[Collected data]
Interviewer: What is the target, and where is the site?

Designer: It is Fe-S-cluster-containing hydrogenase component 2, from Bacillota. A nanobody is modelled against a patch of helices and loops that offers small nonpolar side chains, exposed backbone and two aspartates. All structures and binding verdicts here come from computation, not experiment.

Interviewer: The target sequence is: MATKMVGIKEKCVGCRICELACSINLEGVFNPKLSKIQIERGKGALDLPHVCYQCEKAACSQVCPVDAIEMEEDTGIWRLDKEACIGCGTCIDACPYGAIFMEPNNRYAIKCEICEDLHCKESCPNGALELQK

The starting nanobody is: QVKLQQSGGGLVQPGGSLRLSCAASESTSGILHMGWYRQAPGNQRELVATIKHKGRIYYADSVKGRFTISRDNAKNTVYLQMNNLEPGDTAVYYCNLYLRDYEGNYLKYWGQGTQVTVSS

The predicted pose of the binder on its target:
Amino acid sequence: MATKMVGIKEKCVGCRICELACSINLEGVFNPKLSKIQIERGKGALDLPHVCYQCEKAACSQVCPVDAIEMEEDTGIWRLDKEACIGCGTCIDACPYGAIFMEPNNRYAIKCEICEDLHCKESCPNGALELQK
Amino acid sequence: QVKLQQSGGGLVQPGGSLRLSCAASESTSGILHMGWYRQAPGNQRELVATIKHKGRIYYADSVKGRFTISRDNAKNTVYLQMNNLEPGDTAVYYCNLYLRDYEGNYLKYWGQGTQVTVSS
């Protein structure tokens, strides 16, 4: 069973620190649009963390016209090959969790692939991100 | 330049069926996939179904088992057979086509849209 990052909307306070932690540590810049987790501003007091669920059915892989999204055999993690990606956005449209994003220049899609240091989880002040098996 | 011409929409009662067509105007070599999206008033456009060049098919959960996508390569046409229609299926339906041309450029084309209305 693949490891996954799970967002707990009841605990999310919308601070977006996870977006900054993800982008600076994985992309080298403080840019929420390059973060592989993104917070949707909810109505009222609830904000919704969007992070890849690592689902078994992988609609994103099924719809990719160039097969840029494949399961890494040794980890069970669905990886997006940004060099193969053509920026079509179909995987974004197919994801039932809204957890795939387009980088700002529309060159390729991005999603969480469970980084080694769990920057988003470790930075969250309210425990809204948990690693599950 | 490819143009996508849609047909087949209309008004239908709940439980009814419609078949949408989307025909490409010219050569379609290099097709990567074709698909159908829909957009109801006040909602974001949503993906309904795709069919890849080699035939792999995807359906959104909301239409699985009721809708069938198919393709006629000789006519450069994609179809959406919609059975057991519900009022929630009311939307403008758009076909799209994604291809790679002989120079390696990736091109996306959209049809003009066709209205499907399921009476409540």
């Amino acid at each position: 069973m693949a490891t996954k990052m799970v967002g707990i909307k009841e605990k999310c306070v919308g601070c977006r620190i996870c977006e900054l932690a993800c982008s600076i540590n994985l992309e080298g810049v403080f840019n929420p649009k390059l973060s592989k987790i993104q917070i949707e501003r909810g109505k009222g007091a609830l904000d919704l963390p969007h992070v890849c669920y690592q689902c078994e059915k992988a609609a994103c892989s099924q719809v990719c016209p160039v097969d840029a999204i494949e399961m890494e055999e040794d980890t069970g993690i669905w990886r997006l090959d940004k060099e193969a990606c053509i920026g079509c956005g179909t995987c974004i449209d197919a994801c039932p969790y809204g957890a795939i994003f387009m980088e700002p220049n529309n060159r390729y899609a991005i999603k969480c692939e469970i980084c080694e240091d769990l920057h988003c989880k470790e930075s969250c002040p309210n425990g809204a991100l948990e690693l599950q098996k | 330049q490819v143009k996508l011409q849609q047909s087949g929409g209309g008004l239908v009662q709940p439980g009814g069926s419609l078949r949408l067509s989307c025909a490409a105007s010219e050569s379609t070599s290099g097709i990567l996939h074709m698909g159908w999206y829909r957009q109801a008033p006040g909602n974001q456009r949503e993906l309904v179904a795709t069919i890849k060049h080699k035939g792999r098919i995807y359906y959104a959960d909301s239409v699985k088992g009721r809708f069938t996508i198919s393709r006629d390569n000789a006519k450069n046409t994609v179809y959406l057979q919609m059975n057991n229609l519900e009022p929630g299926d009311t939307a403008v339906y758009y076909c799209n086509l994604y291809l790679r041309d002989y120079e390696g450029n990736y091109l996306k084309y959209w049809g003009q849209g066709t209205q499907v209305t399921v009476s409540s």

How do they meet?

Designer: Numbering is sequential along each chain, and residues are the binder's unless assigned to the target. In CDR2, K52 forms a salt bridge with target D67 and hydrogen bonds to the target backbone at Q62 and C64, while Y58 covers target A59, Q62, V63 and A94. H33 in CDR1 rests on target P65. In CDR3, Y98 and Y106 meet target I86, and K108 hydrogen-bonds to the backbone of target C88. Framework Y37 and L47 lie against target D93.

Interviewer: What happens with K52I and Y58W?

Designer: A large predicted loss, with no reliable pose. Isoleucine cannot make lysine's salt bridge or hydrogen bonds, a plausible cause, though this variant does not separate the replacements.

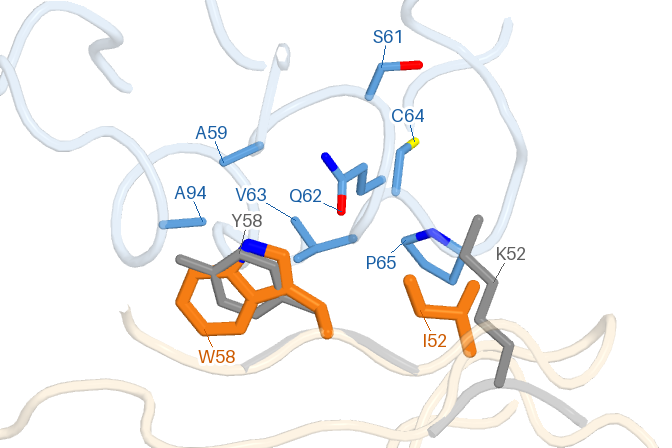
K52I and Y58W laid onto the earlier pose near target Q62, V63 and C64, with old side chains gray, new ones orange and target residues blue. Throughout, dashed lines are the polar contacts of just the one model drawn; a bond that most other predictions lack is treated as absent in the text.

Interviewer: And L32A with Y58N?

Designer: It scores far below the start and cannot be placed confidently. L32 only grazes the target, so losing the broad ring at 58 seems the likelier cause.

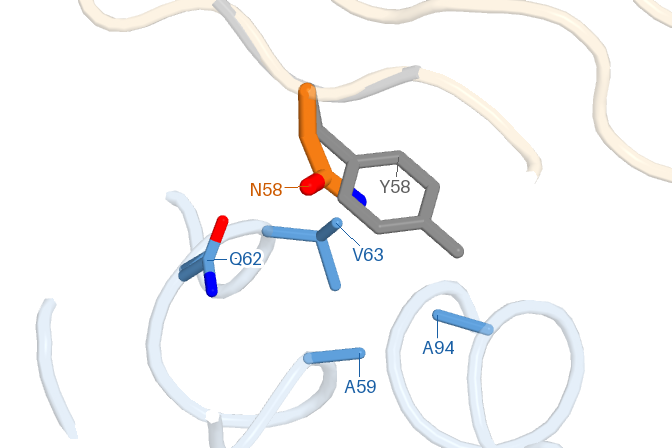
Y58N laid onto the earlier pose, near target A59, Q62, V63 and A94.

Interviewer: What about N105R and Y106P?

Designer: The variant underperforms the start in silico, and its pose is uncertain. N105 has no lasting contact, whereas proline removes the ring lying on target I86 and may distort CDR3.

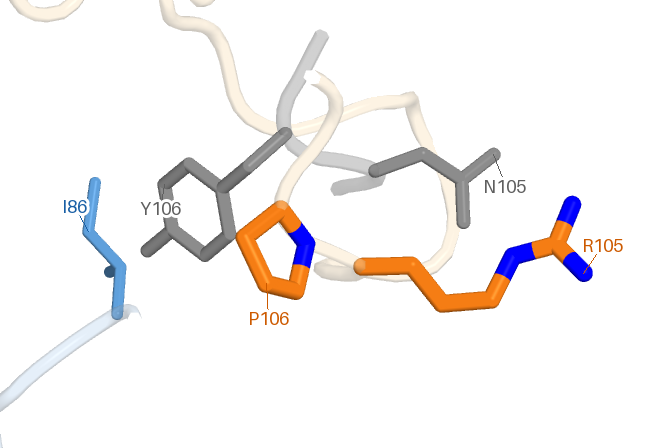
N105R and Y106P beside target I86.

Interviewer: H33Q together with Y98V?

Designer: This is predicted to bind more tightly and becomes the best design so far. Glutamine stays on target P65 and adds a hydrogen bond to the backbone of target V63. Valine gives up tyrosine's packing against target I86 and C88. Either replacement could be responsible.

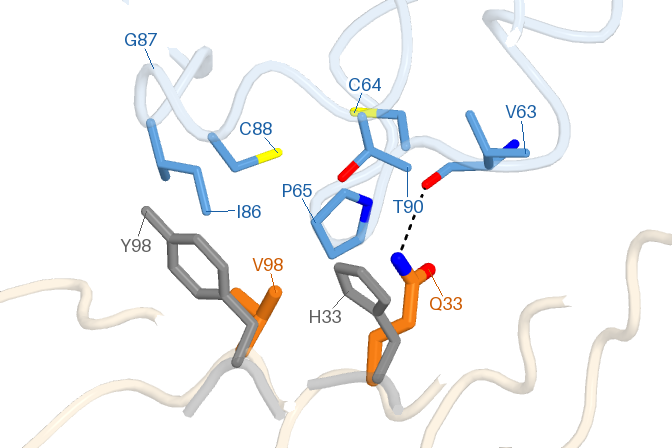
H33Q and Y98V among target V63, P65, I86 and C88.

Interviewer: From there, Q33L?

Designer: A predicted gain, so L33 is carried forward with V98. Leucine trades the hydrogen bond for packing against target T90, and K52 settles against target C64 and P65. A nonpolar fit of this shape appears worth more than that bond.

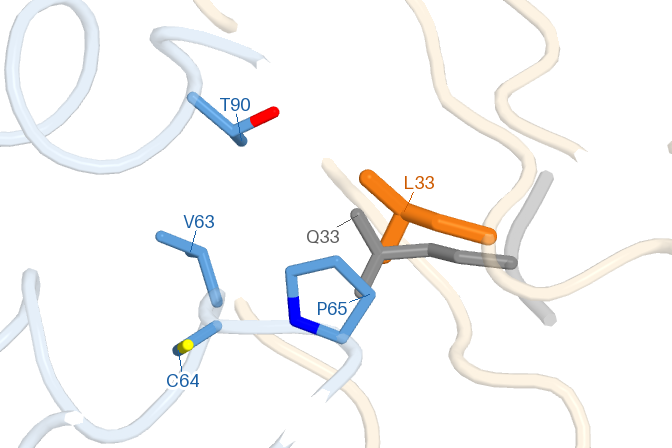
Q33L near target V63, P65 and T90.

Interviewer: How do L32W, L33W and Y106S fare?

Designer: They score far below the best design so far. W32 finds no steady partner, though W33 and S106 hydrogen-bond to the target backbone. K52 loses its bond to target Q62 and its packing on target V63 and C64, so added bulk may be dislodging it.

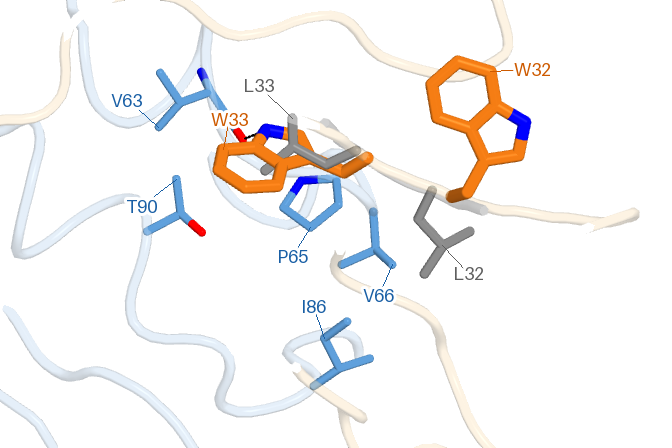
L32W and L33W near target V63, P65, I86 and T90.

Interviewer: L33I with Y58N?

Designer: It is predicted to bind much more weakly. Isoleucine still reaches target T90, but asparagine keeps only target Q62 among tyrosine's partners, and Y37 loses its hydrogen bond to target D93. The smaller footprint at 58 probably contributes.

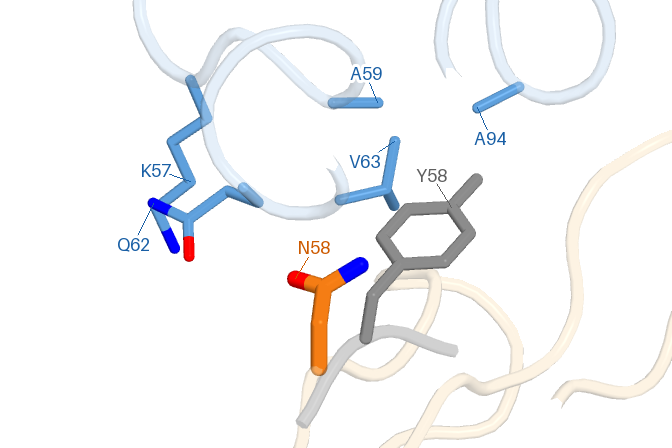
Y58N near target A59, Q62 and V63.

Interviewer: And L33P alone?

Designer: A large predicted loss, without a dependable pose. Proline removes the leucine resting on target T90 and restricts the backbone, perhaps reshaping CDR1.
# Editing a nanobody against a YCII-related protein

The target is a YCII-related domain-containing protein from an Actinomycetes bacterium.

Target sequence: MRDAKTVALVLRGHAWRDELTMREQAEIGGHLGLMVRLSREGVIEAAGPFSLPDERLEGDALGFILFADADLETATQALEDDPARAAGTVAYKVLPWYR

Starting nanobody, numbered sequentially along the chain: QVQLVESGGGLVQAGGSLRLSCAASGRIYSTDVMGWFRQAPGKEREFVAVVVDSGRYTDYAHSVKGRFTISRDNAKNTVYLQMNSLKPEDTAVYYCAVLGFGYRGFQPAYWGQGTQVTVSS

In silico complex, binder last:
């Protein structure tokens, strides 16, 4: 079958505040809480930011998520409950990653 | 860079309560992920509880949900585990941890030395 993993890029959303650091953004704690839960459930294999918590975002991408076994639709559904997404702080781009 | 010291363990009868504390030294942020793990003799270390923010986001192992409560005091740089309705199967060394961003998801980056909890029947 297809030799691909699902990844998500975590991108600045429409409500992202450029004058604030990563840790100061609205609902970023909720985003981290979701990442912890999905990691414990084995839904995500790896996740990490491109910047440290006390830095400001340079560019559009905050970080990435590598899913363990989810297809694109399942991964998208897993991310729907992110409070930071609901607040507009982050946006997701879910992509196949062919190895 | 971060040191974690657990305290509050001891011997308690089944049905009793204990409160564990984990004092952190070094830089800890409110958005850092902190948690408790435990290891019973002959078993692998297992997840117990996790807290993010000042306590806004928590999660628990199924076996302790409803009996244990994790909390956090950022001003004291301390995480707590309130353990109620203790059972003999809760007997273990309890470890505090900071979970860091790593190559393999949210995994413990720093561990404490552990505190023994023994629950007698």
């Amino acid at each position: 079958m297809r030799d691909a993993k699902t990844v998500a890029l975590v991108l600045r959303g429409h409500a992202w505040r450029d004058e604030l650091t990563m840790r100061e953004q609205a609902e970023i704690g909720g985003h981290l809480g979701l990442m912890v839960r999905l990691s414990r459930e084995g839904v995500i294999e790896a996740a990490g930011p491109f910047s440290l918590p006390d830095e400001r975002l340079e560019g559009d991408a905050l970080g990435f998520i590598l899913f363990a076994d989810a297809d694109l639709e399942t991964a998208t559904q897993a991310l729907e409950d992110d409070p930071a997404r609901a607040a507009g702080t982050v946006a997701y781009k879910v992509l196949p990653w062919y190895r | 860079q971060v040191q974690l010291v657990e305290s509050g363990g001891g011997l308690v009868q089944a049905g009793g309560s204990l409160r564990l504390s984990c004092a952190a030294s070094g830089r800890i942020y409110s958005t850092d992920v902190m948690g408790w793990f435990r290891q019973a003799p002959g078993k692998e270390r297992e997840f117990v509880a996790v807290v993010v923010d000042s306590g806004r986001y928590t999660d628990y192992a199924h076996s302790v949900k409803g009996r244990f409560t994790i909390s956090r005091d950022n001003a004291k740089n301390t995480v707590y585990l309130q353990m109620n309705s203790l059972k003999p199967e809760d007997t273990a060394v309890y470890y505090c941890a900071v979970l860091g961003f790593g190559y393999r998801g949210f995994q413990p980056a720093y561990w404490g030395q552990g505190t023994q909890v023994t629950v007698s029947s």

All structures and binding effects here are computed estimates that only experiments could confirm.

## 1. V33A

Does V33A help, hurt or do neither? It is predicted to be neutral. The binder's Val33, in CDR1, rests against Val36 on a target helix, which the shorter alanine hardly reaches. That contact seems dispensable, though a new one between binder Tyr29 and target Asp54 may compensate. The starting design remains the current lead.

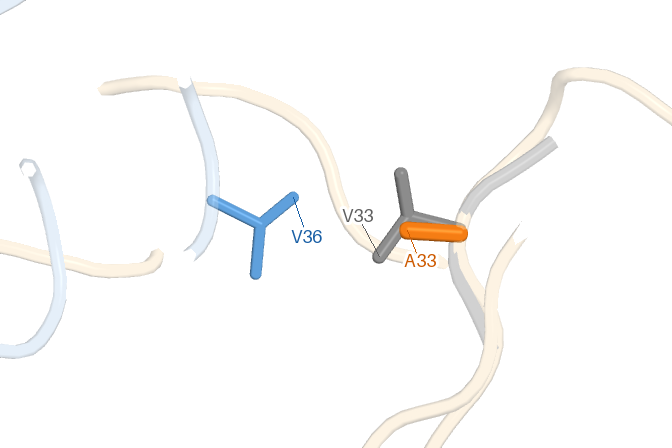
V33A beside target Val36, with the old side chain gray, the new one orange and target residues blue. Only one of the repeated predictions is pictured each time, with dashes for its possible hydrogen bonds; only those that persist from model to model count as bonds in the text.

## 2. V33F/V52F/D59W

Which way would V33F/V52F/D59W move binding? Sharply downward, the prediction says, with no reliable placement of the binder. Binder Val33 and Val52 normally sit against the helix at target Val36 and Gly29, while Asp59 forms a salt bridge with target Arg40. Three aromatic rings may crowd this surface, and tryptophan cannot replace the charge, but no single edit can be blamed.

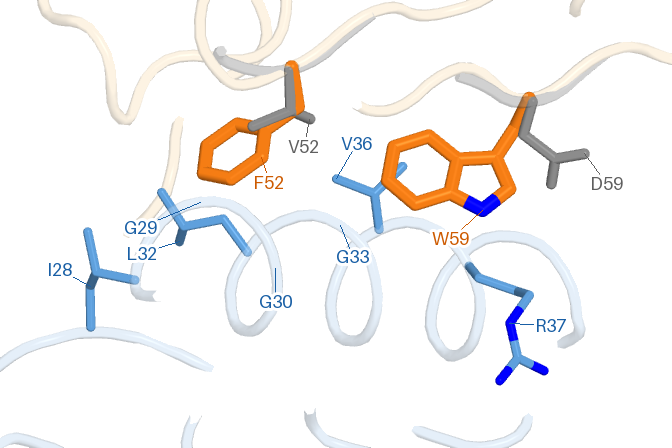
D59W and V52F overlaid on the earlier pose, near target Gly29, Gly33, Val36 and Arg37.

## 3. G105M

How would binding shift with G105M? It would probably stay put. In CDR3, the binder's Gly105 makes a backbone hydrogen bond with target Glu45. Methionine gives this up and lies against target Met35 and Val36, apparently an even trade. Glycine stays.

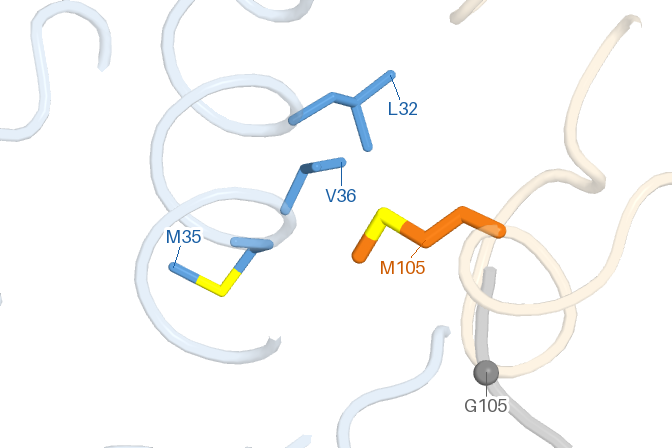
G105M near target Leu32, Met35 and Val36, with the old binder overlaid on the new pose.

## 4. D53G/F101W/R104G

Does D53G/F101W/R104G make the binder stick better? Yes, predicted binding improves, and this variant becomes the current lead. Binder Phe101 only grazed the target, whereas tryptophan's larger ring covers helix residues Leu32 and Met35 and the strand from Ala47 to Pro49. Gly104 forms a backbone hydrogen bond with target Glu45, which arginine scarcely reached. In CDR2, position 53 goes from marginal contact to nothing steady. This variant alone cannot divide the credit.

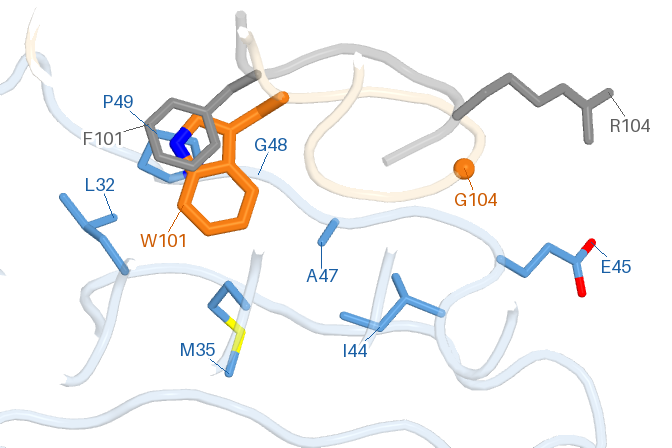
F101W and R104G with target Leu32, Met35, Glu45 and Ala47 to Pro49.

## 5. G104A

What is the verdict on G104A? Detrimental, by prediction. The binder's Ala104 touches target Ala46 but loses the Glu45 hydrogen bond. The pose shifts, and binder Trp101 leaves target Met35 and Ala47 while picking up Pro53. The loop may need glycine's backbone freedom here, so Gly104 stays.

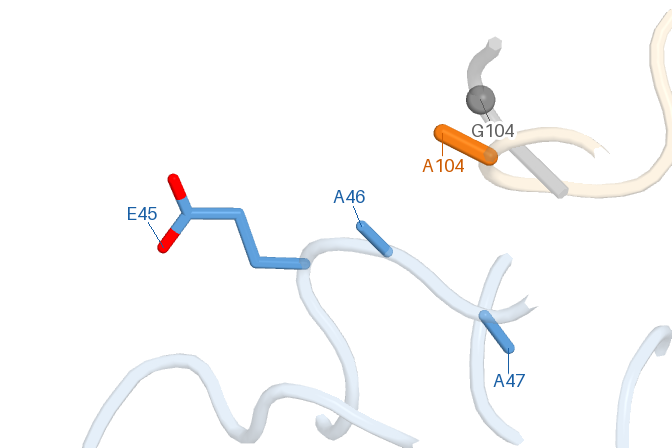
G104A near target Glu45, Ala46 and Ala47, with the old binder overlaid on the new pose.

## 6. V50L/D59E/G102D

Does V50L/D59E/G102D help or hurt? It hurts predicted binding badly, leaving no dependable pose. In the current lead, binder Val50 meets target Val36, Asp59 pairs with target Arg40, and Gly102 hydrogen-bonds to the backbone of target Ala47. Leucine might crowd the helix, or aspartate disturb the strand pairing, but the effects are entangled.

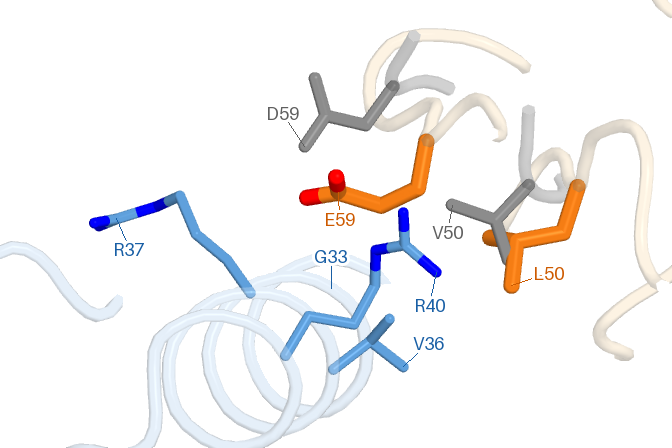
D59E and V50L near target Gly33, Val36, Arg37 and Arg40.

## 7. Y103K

Task goal:
Please say how many lines in the records above contain the string "among", giving no other words.

Reply:
2